Consolidar a democracia interna


Walter Sorrentino*


Estão abertos os trabalhos do 11º Congresso e, neles, devemos nos dispor a um esforço de aprimorar a democracia interna do Partido. O novo Estatuto apresentado ao debate contém formulações inovadoras em numerosos aspectos, que estarão em debate desde já. Mas é particularmente necessário focar, já no curso das assembléias e conferências do 11º Congresso, os processos eleitorais internos e consolidar práticas indispensáveis a uma efetiva democracia.

Pode-se dizer que deriva de nossa concepção partidária uma democracia de sentido mais profundo e abrangente. Entretanto, isso precisa ser demonstrado na prática, o que implica em fundamentá-la bem perante os amplos contingentes militantes, e realizá-la segundo mecanismos que de fato assegurem esse caráter. Mais que isso, é preciso unificar procedimentos de alto a baixo no Partido, para evitar casuísmos ou maus encaminhamentos. Na prática, se tais mecanismos e procedimentos não são eficientes, pode-se comprometer o próprio princípio.

Quando dizemos que a democracia partidária tem sentido mais profundo e abrangente nos remetemos ao centralismo democrático. No novo Estatuto proposto ao debate do 11º Congresso, desenvolve-se criativamente a noção do centralismo democrático, mantendo a concepção do Partido como um todo uno, com uma única base teórico-ideológica, marxista-leninista. A concepção de unidade é materializada na ação política sob uma única orientação e um único centro dirigente. O centralismo democrático é tratado como fator ativo de promoção da consciência revolucionária dos membros do Partido, e não como verdugo dos que divergem. A democracia interna fica assentada na liberdade de opinião pessoal, indispensável ao fazer permanente da vida partidária.
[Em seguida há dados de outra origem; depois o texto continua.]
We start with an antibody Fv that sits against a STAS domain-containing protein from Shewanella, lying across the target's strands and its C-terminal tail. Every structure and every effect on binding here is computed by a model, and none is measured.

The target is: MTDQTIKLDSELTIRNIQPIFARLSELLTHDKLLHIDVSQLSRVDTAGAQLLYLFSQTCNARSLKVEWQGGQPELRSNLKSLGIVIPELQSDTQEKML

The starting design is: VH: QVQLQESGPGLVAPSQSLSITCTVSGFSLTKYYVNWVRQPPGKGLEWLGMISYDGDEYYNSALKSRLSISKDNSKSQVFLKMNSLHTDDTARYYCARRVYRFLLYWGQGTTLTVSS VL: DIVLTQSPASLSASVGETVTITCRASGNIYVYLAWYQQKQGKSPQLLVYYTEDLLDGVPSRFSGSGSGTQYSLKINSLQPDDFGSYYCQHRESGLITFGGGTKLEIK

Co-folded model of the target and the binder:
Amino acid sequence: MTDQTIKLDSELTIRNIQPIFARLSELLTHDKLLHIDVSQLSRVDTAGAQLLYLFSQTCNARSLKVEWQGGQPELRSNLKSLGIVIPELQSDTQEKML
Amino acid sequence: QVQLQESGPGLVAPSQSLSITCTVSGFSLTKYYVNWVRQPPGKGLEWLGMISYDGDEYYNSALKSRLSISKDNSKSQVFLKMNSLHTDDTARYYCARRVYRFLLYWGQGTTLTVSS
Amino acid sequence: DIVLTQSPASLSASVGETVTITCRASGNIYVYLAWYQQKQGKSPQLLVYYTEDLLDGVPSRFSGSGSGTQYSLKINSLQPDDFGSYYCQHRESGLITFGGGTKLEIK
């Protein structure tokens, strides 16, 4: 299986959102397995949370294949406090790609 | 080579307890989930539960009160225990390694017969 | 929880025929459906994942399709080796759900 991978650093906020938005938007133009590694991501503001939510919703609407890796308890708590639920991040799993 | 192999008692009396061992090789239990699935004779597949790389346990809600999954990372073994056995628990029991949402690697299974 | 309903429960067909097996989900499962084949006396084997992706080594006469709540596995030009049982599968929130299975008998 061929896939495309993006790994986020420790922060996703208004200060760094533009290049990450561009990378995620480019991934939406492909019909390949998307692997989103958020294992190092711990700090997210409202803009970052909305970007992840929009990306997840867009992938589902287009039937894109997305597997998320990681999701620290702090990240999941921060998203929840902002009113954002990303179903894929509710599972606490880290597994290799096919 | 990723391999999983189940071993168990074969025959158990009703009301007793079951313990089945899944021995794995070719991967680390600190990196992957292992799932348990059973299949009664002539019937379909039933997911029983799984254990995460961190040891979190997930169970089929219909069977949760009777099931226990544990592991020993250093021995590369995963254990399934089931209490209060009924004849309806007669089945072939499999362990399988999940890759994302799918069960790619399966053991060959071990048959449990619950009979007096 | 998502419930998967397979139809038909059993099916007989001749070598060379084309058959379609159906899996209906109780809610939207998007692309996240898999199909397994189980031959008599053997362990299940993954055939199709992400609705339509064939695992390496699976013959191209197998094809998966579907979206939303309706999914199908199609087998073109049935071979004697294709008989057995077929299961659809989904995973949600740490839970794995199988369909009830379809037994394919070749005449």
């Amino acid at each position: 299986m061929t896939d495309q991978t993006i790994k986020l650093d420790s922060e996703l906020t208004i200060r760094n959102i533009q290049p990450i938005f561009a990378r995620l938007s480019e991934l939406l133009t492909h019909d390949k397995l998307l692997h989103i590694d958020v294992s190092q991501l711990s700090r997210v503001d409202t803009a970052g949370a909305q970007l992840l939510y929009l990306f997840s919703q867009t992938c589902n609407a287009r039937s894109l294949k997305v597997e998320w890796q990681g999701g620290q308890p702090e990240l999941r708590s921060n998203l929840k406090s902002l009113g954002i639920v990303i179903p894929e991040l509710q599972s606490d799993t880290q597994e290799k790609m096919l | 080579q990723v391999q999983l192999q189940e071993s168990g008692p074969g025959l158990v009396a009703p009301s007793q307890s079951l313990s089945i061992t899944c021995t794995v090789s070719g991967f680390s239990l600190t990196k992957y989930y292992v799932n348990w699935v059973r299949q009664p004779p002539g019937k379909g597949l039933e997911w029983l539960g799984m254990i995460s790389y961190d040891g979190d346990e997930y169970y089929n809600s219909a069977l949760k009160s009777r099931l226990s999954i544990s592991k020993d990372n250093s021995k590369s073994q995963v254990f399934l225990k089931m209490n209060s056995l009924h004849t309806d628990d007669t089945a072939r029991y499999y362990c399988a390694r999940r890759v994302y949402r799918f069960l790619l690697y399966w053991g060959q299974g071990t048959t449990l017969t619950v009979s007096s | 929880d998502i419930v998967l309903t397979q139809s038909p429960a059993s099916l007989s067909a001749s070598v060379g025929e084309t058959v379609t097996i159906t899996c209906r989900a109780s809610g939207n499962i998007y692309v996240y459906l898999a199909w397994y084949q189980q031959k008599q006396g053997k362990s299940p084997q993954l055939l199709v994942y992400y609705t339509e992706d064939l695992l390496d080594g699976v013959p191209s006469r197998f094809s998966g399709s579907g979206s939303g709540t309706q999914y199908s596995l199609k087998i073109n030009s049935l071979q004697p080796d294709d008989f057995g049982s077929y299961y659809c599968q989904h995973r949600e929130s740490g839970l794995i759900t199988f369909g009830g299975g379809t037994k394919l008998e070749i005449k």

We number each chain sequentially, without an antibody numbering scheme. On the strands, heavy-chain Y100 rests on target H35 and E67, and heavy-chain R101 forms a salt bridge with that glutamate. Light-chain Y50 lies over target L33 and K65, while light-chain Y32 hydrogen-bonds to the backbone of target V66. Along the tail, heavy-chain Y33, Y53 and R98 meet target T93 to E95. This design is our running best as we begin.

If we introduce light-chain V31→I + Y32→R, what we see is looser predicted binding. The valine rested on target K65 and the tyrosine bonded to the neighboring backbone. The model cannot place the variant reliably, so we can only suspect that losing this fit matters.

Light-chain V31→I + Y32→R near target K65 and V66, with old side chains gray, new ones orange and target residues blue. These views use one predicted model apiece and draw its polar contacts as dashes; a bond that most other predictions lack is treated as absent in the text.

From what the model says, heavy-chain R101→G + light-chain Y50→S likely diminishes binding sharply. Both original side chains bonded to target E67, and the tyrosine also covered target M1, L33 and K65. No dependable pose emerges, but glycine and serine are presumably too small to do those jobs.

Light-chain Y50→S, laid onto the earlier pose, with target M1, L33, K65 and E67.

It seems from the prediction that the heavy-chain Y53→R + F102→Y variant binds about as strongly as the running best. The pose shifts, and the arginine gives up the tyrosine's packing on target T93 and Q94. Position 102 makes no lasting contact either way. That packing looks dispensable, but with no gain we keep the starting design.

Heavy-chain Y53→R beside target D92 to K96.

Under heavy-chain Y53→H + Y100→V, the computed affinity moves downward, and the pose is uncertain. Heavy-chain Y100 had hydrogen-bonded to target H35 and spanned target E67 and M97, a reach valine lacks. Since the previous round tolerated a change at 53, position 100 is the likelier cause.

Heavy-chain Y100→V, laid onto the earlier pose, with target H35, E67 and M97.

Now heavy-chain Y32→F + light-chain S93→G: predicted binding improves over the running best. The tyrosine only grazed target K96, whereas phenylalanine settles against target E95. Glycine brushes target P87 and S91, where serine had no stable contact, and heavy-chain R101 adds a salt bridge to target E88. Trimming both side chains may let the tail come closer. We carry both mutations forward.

Está, ao mesmo tempo, subordinada a uma disciplina consciente e livremente assumida, que implica na obrigação de cumprir a vontade da maioria, fixada em debate democrático e organizado nas fileiras partidárias, e portanto em defender e difundir as orientações adotadas. A instituição do voto secreto nas eleições internas - essa a tese oferecida ao debate - será fator de aprimoramento democrático e valorização da confiança entre iguais no Partido.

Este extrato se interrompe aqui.